I ask you all to please study things for yourself and be honest with yourself. Never take only a preachers word……..or my word as the truth. There is a reason why preachers ask you to take out your bibles and follow along. Preachers can make mistakes too.
Some preachers only preach what people want to hear and skip over what people don’t like to hear. Study things for yourself. Be honest.
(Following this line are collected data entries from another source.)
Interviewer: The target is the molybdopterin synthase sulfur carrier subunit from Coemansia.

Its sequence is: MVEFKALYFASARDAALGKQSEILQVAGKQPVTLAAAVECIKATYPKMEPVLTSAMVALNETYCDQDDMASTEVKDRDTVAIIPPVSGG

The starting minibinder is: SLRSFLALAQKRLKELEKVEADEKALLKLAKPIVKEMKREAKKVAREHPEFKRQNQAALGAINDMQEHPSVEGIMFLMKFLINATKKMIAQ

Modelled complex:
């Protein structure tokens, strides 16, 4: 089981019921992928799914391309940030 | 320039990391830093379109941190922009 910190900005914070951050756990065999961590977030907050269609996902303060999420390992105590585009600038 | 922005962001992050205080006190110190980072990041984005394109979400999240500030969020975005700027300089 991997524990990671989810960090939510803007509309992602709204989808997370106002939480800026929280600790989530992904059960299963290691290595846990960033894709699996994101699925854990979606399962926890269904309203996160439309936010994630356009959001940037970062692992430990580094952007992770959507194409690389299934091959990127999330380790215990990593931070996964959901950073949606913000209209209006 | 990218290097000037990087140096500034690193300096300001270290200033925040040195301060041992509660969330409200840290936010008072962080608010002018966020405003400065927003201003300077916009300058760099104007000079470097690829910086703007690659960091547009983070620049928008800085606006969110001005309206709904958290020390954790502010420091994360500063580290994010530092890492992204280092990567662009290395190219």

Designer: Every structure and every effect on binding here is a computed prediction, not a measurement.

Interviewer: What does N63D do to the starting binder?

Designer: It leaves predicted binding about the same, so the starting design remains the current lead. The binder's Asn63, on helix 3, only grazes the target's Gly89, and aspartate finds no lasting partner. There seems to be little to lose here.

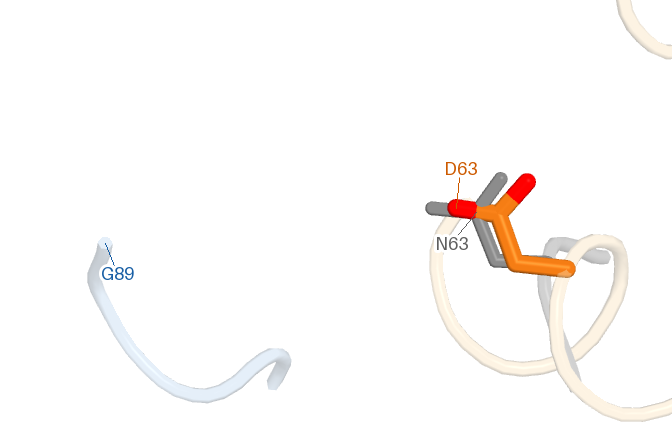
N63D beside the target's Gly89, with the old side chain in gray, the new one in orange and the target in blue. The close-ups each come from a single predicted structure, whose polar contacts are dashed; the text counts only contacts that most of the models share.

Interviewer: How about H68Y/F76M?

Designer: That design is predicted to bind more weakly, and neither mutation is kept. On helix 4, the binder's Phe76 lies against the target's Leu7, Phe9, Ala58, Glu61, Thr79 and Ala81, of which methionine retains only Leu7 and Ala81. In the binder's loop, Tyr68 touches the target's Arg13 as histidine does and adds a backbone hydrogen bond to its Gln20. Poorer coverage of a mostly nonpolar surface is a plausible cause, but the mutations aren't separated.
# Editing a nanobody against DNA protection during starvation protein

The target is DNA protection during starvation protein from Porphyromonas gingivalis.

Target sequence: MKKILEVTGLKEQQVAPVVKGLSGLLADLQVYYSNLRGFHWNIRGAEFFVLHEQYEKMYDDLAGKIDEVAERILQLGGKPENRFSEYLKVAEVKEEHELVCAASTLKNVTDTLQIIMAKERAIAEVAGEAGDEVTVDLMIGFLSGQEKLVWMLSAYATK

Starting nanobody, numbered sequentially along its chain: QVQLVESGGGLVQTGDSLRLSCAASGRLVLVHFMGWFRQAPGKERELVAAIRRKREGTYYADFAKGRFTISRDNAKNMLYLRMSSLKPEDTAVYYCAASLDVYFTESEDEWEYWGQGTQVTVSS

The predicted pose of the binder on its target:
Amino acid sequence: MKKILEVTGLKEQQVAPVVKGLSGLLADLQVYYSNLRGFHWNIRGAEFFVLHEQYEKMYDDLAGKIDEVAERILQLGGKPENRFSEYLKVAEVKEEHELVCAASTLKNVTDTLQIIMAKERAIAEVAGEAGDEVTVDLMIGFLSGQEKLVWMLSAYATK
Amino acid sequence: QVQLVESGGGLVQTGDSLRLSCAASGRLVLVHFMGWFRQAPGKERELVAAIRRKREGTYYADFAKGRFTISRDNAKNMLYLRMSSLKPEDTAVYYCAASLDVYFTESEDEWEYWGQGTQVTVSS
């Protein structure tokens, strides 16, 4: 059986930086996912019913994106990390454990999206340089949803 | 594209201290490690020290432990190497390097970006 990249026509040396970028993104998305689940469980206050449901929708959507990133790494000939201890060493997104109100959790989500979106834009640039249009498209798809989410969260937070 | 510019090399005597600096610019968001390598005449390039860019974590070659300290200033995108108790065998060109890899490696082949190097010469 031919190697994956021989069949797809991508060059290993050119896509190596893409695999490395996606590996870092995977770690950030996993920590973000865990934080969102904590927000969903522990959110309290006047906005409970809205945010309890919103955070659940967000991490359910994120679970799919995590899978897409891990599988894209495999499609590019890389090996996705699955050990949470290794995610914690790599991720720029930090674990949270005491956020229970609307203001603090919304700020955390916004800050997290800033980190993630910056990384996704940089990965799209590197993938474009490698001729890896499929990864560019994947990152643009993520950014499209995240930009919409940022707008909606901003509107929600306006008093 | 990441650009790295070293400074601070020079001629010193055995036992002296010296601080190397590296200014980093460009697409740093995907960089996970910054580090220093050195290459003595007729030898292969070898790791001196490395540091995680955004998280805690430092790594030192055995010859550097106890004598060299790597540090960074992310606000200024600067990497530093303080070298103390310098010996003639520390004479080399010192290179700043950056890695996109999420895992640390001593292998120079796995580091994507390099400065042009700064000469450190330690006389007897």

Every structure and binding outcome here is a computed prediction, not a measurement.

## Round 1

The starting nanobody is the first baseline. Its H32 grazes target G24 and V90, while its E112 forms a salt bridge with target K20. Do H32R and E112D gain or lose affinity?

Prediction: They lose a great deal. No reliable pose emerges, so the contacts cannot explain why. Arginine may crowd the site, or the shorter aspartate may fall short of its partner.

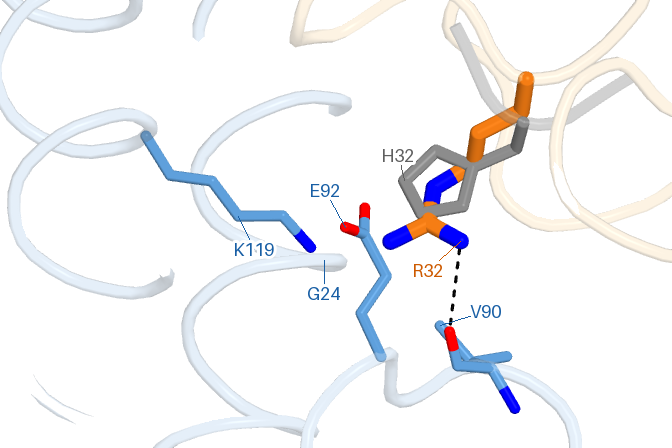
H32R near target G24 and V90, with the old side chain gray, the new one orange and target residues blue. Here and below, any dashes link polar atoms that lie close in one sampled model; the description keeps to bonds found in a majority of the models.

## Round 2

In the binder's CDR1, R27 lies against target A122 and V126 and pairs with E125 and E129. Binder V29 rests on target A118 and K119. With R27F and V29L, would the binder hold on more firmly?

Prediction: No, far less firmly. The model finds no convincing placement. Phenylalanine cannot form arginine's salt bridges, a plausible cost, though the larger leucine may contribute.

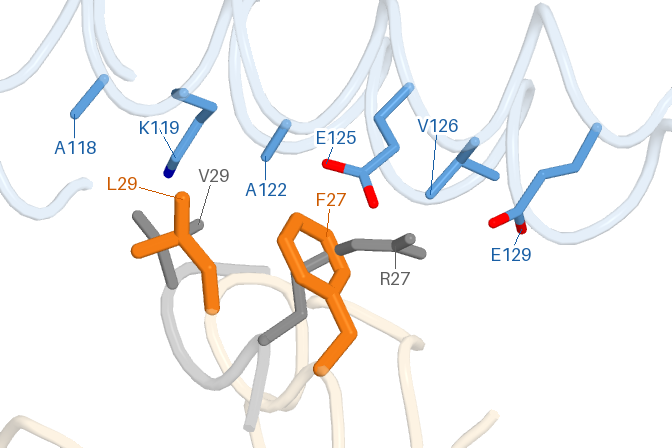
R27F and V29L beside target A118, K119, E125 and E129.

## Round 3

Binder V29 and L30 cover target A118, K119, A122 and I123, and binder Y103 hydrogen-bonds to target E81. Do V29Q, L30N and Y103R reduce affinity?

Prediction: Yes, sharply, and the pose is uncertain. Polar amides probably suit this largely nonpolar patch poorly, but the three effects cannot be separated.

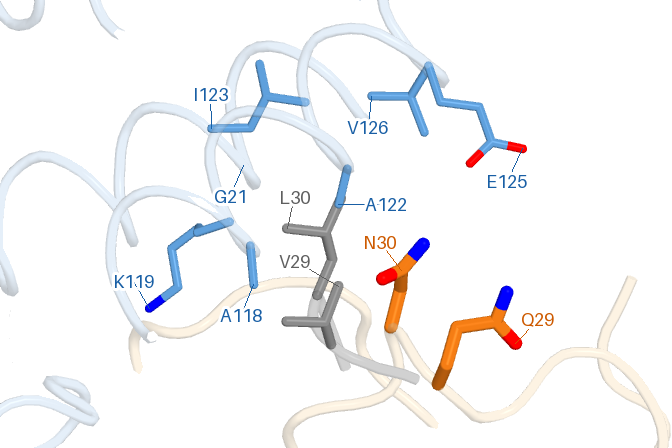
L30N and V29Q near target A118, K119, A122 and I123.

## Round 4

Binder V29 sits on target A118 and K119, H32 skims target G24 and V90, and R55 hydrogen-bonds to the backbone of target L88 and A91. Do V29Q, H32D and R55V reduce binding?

To “Friend” – Please don’t assume that I have not studied my Bible. I have studied for years. You contradicted yourself in your comments here. That same Jesus “that made it possible” for the thief to be saved without being baptized is the very same Jesus that makes it possible for us to be saved, even if we don’t or can’t be baptized. What about those who accept the Lord on their death beds, or shortly before dying, and don’t have the time or health to be baptized? Are you saying they died lost? I know of a great number of wonderful people that accepted Christ that, according to your view, must have wasted their breath on their confession and died in sin. Nowhere in the New Testament does it say baptism is a requirement for salvation.C
Hey matt…how much do you and Mr Robinson make a year helping people….i know I pay a lot of state income tax .and would Jesus put the arc rulebreakers out on the street so they can sleep on the riverbank and eat out of trash cans?.i doubt it .I am for helping people get off drugs but recovering addicts should not be allowed to go to school from my tax dollars for free where as if my drug free law abiding kid wants to go I have to pay for that also….so we the working citizens are paying your salaries,come on guys ,,how much you make a year
Great point!! Too many left on the street for not meeting “criteria”. Seriously??
There are more homeless ppl in Louisa now than ever!!
I was brought up that if you were going to help someone you did it out if the goodness of your heart. ARC and their employees are doing it for a profit. I doubt you organization is non profit.